However, 4 and upward works differently, because you’re not allowed to repeat a roman numeral more than 3 times. To solve this, we need the next numeral, which is V for 5. So now we have:
- I for 1
- II for 2
- III for 3
- V for 5
To write 4, we need to subtract 1 from 5 by writing I before V, like this: IV.
We can now write the numbers 1 through 5.
To write 6, we add 1 to 5 by writing an I after the V, like this: VI.
To write 7, we add 1 twice: VII.
And the same for 8: VIII.
For 9, we’re stuck again for the same reason as with 4, we’re not allowed to repeat the I more than 3 times, so we need the next numeral, which is X for 10.
9 is 1 subtracted from 10, namely IX. And 10 is X, like I just said.
Now we’ve got:
- I for 1
- II for 2
- III for 3
- IV for 4
- V for 5
- VI for 6
- VII for 7
- VIII for 8
- IX for 9
- X for 10
We’ve also learned a few rules. Try your skills with the questions below! Try to think of the answer, then click to reveal it to see if you remembered correctly.
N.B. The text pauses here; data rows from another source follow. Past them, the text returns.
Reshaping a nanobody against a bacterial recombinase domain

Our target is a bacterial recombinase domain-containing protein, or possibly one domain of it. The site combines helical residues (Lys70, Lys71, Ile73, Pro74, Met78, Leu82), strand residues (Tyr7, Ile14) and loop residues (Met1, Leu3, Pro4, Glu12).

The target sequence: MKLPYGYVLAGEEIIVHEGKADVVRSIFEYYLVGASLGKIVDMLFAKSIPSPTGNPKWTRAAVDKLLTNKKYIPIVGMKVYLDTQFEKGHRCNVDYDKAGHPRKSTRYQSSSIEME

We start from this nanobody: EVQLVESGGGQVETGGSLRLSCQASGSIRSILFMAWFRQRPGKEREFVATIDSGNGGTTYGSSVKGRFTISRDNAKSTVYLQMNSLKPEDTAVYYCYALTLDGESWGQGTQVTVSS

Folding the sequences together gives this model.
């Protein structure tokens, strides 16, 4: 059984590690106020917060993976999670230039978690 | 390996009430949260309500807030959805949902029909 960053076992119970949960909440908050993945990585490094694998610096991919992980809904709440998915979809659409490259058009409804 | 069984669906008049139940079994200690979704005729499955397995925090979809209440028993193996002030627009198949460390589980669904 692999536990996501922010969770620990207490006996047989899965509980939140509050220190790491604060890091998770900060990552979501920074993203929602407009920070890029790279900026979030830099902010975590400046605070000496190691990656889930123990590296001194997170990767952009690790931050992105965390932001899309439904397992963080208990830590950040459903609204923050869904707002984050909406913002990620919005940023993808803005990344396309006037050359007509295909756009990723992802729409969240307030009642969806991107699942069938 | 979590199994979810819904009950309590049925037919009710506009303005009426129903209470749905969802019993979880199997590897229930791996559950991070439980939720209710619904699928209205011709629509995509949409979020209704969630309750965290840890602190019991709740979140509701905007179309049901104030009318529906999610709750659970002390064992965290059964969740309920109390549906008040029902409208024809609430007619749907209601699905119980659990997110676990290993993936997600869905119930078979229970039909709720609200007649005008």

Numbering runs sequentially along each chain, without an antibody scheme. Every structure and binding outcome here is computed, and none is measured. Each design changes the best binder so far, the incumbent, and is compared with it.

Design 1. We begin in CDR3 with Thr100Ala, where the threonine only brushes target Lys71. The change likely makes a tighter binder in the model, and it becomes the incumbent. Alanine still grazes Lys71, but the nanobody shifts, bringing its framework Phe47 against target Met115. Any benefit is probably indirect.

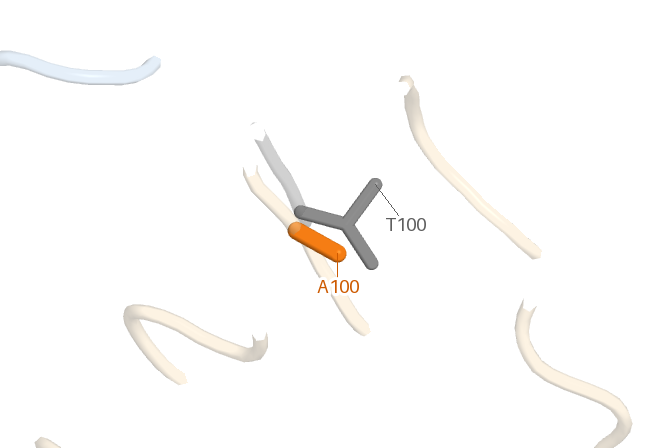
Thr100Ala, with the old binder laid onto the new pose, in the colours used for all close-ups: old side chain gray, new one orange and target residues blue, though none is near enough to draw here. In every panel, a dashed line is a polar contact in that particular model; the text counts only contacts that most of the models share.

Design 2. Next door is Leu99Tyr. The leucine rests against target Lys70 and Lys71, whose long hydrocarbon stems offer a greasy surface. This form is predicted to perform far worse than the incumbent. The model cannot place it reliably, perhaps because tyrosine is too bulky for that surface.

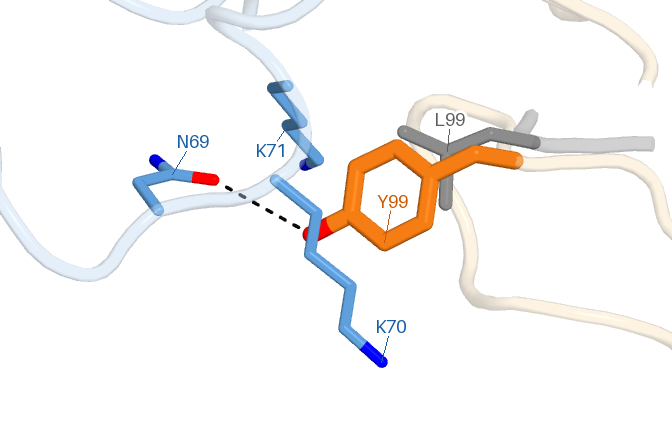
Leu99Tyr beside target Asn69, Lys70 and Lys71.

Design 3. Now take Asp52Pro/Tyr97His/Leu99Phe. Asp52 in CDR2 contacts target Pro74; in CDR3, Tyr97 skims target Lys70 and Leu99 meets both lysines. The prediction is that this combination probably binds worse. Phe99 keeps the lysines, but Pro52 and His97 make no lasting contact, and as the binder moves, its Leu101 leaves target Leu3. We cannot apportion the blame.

If you need more info, re-read the text above.
Now, let’s continue with 11 using the same rules, it’s 1 added to 10, namely XI.
12 and 13 follow the same pattern, XII and XIII.
15 is 5 added to 10, so you write V (5) after the X (10), giving you XV.
14 works the same, except you are only adding 4, which is 1 subtracted from 5, IV, so we get XIV.
We just found a new rule! The I in 14 is subtracting from the V (5) and not from the whole 15, so not IXV, which is illegal: you subtract from the right-most possible numeral.
Another subtraction rule: you cannot repeat subtractions, so IIX for 8 is illegal, add 3 to 5 instead by writing VIII (as we covered above).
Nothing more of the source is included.